Глава четвертая Операция
Видимо, так выглядела задуманная маньяками передовой гуманистики передышка для Берты. Ее отбросила от работы, от студии взрывная волна, которая разнесла кабинет Бадаева. Берта слегла с высокой температурой. Она была благодарна этой горячке, как никогда и никому. Липкий туман помогал принять бред происходящего и не сойти с ума. Но она пыталась найти хоть одну мысль, за которую можно уцепиться, чтобы вздохнуть и набраться мужества… Такой мысли не было. Даже Анатолий, даже Юра, даже все близкие и друзья – они в любой момент под ударом из-за нее. И с этим ничего не поделаешь.

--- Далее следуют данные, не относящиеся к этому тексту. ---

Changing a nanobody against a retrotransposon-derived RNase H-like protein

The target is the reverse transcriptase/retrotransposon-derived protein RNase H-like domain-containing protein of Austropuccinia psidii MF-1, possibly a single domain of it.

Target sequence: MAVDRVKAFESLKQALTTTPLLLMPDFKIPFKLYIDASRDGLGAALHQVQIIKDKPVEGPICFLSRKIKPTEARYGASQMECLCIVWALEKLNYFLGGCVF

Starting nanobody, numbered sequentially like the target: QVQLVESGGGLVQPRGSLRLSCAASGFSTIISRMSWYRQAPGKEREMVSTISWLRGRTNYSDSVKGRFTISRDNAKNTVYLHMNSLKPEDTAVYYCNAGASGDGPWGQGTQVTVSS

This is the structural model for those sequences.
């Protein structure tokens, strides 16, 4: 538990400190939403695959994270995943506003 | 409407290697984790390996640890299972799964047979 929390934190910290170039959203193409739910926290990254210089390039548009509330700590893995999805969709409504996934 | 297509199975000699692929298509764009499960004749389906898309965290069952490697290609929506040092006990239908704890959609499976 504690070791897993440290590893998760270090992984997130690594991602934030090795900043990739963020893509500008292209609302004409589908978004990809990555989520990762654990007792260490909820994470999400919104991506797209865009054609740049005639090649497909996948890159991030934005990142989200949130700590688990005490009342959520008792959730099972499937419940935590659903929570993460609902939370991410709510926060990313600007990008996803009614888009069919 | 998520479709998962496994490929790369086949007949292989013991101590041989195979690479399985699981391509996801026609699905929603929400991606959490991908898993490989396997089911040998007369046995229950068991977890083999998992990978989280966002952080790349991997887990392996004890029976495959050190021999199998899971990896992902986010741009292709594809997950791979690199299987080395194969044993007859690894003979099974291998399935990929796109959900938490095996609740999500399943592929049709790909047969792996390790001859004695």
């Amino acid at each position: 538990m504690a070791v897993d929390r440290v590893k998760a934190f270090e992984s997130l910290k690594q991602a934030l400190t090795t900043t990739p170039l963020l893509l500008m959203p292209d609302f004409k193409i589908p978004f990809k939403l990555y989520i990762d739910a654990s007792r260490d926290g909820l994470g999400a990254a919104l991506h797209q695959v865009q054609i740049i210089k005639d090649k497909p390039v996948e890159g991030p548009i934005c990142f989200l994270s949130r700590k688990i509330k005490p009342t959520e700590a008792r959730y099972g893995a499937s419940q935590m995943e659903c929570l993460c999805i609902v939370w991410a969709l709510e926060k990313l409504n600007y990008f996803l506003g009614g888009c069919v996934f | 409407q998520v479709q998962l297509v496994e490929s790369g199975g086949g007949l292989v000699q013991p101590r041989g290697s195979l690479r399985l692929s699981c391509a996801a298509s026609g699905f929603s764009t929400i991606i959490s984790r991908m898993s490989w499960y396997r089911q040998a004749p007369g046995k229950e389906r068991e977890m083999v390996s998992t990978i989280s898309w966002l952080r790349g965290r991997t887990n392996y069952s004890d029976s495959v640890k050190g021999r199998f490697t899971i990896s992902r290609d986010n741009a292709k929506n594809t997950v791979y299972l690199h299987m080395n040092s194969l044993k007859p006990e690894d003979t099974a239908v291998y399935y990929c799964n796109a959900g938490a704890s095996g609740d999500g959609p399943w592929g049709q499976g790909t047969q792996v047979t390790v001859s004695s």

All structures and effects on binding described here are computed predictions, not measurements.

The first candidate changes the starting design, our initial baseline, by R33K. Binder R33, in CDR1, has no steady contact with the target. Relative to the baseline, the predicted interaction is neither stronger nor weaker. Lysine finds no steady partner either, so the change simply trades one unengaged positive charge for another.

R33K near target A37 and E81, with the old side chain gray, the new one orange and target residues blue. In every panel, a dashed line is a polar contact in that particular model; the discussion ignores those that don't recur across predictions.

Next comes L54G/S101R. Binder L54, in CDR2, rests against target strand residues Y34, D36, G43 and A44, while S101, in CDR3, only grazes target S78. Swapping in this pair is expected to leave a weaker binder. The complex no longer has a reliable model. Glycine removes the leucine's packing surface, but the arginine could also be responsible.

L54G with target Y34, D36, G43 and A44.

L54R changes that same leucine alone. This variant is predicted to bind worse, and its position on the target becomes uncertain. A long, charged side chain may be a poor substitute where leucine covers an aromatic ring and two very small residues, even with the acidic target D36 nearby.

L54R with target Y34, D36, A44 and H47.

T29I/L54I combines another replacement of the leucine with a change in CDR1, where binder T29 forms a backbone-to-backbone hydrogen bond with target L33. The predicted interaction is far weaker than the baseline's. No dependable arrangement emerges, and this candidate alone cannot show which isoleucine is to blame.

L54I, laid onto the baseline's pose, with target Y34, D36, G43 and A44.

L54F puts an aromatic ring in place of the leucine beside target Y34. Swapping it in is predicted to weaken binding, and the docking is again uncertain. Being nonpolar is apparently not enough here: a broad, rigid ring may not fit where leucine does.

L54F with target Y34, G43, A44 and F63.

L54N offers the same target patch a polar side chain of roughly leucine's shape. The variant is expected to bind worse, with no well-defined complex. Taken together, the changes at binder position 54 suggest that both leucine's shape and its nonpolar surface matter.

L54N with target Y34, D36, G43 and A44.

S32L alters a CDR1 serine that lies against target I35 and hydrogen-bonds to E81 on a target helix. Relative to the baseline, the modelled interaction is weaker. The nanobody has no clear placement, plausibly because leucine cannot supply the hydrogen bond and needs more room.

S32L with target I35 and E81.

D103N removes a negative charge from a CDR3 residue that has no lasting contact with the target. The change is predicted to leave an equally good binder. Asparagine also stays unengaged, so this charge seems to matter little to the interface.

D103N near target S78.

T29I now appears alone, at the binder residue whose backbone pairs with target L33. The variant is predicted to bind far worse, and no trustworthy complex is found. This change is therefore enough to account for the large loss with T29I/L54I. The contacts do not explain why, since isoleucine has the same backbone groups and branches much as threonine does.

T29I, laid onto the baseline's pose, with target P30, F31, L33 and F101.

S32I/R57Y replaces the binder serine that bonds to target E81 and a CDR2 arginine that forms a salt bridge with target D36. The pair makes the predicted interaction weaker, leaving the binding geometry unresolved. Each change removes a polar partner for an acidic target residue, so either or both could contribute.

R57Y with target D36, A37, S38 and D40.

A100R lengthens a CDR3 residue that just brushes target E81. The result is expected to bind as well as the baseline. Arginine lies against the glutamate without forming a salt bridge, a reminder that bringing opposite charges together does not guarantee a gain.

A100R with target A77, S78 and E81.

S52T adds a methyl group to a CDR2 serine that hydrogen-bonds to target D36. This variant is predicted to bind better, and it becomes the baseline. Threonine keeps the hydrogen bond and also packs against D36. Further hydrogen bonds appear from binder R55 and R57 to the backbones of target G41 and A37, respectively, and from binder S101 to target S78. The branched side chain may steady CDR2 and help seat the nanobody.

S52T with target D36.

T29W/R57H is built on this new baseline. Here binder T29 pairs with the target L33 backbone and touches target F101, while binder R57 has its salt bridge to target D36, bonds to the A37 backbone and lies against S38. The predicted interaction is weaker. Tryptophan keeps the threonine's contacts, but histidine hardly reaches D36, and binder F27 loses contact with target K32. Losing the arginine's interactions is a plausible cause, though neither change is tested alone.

А Мария не успевала подходить к телефону. Звонили незнакомые люди из разных стран. Спрашивали, как Юра. Желали удачи, предлагали помощь, признавались в любви. Нашли родителей еще пять детей из детского дома Юры.

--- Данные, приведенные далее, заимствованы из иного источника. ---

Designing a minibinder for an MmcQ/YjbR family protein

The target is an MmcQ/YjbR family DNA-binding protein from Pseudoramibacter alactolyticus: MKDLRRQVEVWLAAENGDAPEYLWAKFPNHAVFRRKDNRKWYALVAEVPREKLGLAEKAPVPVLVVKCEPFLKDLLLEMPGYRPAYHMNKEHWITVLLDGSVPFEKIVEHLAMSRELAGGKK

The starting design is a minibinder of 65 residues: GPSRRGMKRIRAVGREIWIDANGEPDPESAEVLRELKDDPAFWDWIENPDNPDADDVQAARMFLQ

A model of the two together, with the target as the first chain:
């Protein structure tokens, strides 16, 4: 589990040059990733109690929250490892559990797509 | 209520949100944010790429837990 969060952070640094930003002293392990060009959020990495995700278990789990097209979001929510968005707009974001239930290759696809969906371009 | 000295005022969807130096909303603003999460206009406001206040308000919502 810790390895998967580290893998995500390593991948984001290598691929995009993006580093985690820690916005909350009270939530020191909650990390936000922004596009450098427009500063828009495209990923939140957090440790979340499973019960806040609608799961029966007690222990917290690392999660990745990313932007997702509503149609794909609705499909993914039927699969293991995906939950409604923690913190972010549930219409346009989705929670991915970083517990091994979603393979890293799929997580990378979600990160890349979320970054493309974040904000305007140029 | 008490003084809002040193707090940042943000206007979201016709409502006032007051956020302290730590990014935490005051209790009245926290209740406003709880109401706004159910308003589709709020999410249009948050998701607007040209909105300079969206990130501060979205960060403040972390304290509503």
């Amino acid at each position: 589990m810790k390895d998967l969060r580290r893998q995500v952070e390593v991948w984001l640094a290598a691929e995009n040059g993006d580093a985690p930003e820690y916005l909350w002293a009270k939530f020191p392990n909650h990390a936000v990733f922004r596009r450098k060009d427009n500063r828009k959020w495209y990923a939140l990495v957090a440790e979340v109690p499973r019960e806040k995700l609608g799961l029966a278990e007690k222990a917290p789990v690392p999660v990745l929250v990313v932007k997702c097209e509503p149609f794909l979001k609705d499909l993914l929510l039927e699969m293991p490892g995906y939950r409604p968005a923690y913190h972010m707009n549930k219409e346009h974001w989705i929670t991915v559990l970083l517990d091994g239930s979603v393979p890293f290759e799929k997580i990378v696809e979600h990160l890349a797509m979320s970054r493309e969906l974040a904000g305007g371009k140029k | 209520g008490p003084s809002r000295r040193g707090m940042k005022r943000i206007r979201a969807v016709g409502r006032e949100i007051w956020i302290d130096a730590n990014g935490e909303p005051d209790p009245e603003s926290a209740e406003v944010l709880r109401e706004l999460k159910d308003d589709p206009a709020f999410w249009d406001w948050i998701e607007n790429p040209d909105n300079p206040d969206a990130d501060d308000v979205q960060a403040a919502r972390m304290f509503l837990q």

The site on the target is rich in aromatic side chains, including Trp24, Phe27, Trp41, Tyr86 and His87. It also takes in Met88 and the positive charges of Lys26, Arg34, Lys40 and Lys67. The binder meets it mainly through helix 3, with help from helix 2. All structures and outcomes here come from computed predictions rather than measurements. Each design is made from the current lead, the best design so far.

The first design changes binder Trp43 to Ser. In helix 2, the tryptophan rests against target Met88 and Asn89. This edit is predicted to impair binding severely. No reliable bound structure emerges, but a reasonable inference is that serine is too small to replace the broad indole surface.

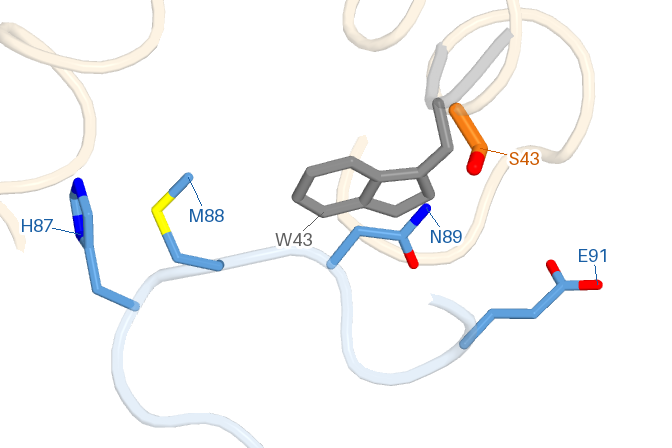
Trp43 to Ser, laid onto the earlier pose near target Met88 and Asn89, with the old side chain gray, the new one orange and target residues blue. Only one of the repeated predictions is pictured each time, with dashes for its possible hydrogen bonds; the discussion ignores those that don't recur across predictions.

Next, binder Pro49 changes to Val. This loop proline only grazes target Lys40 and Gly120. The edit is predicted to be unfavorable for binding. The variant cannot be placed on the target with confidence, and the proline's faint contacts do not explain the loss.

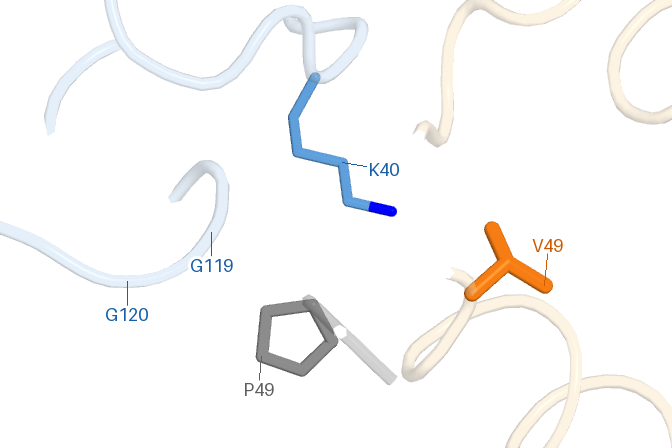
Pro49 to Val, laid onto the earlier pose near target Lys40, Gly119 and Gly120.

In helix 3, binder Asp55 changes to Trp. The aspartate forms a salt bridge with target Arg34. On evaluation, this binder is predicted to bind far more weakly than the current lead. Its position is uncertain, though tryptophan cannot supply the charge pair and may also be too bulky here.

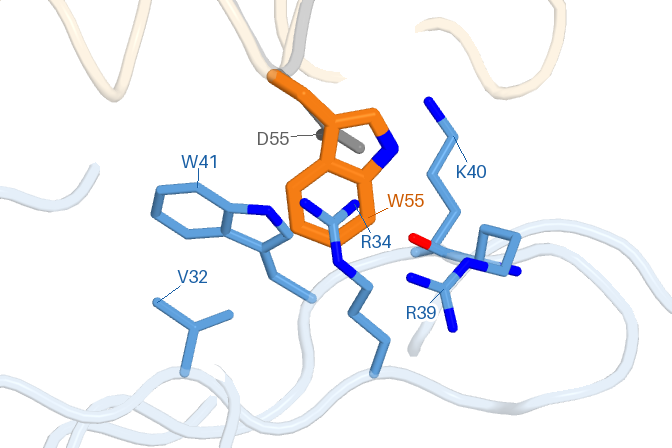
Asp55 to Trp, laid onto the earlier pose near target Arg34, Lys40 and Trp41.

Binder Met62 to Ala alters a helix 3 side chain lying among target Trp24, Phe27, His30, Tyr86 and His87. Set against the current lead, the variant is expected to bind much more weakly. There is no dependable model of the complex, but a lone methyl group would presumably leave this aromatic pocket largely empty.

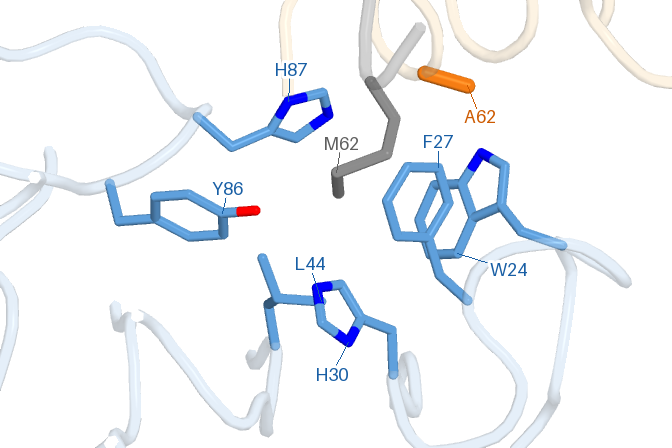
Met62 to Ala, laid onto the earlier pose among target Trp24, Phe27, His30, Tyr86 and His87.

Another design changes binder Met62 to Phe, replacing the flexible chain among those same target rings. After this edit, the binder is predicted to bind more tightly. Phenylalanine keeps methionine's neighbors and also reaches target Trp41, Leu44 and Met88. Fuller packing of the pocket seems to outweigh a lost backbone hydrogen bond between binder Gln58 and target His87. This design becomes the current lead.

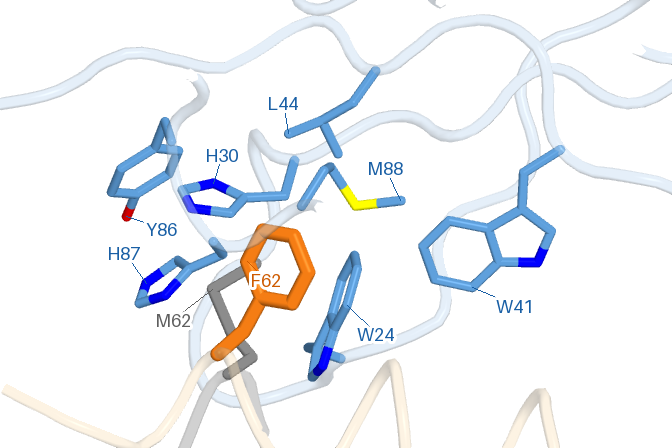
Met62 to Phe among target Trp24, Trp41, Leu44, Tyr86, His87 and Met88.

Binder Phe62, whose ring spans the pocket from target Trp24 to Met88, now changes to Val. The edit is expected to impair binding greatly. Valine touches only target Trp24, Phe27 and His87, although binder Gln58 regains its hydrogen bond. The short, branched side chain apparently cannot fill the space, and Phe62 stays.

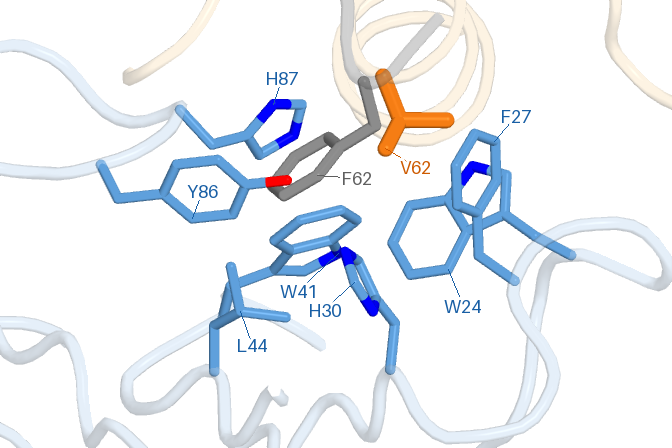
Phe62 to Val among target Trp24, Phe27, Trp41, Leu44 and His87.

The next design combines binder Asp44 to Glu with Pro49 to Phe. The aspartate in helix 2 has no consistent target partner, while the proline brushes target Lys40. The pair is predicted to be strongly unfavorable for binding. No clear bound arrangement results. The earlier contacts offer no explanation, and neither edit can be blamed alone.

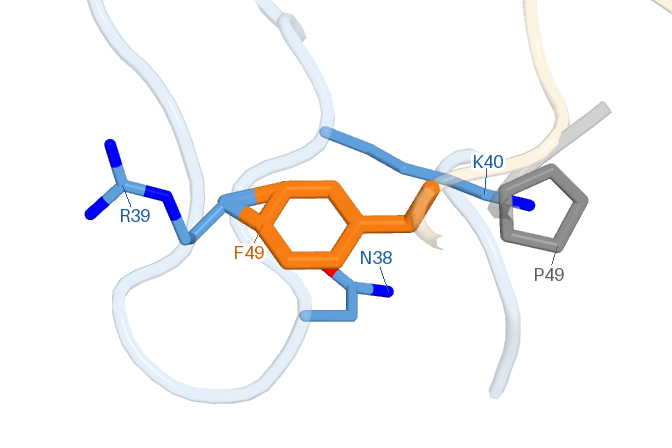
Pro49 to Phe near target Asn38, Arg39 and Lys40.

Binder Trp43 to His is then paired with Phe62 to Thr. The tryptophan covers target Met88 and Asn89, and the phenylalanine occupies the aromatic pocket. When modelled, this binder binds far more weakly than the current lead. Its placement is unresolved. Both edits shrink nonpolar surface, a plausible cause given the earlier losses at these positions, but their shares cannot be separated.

Пора было отправляться в путь. Мария и Амина провожали их в аэропорт. Смотрели сквозь пелену слез, как перед эскалатором Берта легко поднимает своего худенького и легкого сына, Анатолий несет его новую коляску…

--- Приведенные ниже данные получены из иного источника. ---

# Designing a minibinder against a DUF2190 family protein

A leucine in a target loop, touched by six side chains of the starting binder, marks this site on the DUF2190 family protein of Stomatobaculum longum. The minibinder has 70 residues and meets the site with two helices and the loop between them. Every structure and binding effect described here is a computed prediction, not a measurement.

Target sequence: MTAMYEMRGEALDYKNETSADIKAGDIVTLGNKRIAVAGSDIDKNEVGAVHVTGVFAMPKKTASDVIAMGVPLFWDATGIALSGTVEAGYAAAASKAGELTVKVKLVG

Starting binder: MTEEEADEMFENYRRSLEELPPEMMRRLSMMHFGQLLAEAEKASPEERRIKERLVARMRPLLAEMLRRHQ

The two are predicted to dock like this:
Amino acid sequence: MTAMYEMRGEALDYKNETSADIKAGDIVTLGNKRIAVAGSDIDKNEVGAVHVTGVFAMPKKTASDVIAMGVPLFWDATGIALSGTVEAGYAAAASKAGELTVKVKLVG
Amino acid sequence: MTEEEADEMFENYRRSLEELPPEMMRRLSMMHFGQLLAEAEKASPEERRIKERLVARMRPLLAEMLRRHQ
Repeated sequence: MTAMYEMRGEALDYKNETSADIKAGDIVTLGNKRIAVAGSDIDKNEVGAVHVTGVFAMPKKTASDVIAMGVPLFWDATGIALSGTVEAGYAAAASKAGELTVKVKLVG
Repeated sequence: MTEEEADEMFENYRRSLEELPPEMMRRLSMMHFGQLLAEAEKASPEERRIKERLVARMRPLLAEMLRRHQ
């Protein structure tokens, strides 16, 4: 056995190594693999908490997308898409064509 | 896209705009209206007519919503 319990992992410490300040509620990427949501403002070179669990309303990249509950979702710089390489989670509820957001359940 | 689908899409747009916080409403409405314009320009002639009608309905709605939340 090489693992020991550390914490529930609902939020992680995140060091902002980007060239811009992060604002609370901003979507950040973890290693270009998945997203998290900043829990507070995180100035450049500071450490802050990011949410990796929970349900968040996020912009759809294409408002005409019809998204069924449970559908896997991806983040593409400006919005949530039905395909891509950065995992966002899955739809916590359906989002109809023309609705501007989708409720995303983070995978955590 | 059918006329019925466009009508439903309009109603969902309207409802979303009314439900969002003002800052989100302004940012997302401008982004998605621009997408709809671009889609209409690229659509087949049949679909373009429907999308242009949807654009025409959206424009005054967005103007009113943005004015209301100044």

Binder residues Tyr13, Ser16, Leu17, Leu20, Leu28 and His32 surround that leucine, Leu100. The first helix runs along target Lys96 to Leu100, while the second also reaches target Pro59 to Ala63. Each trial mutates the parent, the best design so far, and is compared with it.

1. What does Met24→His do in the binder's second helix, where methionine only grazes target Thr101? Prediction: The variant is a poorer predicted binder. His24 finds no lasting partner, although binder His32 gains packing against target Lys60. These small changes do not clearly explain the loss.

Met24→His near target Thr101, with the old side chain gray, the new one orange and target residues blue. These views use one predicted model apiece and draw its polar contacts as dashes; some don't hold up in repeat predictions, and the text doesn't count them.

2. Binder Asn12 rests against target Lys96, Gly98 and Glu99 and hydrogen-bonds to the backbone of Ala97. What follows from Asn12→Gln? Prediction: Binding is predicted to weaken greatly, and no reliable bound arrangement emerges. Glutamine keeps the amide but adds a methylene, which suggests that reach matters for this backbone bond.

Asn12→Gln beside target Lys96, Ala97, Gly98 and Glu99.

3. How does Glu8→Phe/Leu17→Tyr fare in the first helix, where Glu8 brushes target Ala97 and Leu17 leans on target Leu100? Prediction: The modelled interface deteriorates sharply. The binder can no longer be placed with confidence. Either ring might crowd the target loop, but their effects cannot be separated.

Через месяц они их встречали. Они их не узнали! Загорелые, уверенные. Берта и Анатолий вели ребенка за руки. Все получилось.
– Бабушка! Амина! – звонко крикнул Юра и шагнул к ним сам, уже без поддержки.
Дома навалились, конечно, дела, работа, хлопоты. Юре наняли репетиторов: логопеда, преподавателя английского, по оздоровительной гимнастике и даже танцам. Анатолий достроил дом.
В этих хлопотах они едва успевали искать и находить друг друга.
– Ну, здравствуй, – говорил он. – Ты моя?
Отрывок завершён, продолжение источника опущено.